Hoogspringen
Een populaire atletieksport is hoogspringen. Hoogspringen is sinds 1896 een Olympische sport en er worden ook Europese en Wereldkampioenschappen voor georganiseerd. Een flexibele lat wordt geplaatst op twee pilaren waar je vervolgens overheen moet springen. Dit wordt gedaan met verschillende technieken die speciaal ontwikkeld zijn om zo hoog mogelijk te kunnen springen. Hoogspringen heeft niet veel regels, echter kan de techniek wel lastig zijn om goed onder de knie te krijgen. Je moet met één been afzetten, anders wordt de sprong afgekeurd en moet je opnieuw beginnen.

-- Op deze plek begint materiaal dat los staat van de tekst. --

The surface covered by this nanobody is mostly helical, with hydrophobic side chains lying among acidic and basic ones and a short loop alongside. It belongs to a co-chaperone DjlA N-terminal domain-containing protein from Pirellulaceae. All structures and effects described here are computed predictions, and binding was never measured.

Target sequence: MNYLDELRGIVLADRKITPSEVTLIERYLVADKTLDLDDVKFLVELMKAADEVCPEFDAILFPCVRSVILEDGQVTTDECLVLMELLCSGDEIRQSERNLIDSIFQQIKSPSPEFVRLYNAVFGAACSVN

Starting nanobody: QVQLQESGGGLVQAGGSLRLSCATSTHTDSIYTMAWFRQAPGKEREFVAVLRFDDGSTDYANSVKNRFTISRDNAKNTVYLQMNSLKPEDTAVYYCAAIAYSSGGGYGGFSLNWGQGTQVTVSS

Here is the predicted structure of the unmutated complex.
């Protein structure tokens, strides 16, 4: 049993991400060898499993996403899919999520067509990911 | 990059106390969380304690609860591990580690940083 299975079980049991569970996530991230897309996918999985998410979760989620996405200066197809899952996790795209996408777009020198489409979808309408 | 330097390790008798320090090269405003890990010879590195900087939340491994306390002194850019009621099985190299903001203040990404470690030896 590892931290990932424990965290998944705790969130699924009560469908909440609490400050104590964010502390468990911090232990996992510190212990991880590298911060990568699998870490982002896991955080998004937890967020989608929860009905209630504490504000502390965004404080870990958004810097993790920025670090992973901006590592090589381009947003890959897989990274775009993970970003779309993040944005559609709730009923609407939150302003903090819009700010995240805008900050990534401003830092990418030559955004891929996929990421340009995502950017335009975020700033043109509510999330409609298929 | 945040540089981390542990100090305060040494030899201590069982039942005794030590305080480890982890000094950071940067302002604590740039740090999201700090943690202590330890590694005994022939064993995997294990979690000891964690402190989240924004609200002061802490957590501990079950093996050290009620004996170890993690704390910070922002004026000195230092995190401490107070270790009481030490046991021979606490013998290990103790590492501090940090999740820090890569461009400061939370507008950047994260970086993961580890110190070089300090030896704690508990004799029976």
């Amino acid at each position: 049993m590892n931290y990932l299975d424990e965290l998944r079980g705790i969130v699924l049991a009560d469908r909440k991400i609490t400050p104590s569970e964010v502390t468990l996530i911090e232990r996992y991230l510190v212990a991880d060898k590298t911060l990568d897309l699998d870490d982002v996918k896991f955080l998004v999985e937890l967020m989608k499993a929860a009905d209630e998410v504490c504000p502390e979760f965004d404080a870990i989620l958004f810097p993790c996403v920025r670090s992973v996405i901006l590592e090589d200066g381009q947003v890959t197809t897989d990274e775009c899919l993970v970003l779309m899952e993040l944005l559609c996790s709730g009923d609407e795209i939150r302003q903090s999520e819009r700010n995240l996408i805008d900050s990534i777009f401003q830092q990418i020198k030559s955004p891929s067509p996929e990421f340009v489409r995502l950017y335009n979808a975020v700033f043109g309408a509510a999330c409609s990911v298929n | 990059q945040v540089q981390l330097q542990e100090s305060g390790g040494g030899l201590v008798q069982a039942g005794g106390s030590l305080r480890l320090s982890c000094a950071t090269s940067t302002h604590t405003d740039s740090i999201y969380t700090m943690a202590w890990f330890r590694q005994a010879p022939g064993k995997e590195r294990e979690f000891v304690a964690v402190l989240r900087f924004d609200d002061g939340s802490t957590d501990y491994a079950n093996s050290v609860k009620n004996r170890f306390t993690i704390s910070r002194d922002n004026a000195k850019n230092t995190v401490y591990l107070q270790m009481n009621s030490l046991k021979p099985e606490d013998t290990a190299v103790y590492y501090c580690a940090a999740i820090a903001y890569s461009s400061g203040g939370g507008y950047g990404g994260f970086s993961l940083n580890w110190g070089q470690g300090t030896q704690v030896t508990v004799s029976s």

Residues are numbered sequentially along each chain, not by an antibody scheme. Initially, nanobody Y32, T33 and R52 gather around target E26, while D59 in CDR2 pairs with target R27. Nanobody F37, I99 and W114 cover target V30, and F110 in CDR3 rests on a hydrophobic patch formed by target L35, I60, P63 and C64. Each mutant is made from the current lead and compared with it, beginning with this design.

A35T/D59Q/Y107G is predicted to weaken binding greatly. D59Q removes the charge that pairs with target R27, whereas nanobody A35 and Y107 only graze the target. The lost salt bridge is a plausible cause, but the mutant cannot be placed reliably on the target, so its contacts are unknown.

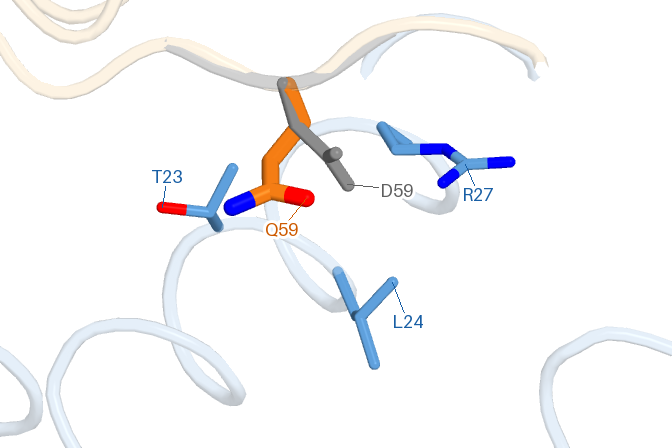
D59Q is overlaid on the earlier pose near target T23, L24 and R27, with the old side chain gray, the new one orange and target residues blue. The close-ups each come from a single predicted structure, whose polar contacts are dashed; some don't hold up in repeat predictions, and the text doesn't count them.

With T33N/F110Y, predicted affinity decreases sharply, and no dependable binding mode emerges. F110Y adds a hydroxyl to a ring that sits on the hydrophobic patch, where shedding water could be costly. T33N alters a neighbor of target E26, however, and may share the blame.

Welke techniek wordt gebruik in het hoogspringen
De meest gebruikte techniek bij het hoogspringen in de fosburyflop. Met deze techniek kom je aanrennen en maak je de laatst passen in een boog, zodat je schuin voor de lat komt te staan. Vervolgens zet je jezelf af en ga je met je hoofd als eerste over de lat. Je rug is naar beneden gericht en zo hol mogelijk gemaakt. Je hoofd en benen zorgen dat als punt van zwaartekracht, welke dus lager ligt dan de hoogte die je met deze techniek kunt springen. Een andere techniek is de rolsprong, welke vroeger erg populair was maar nogal moeilijk is om te leren. De techniek om te hoogspringen die het eenvoudigste is om te leren is de Schotse sprong. Deze wordt echter nog maar nauwelijks gebruikt, aangezien je er veel meer minder hoog mee kunt springen dan met de fosburyflop.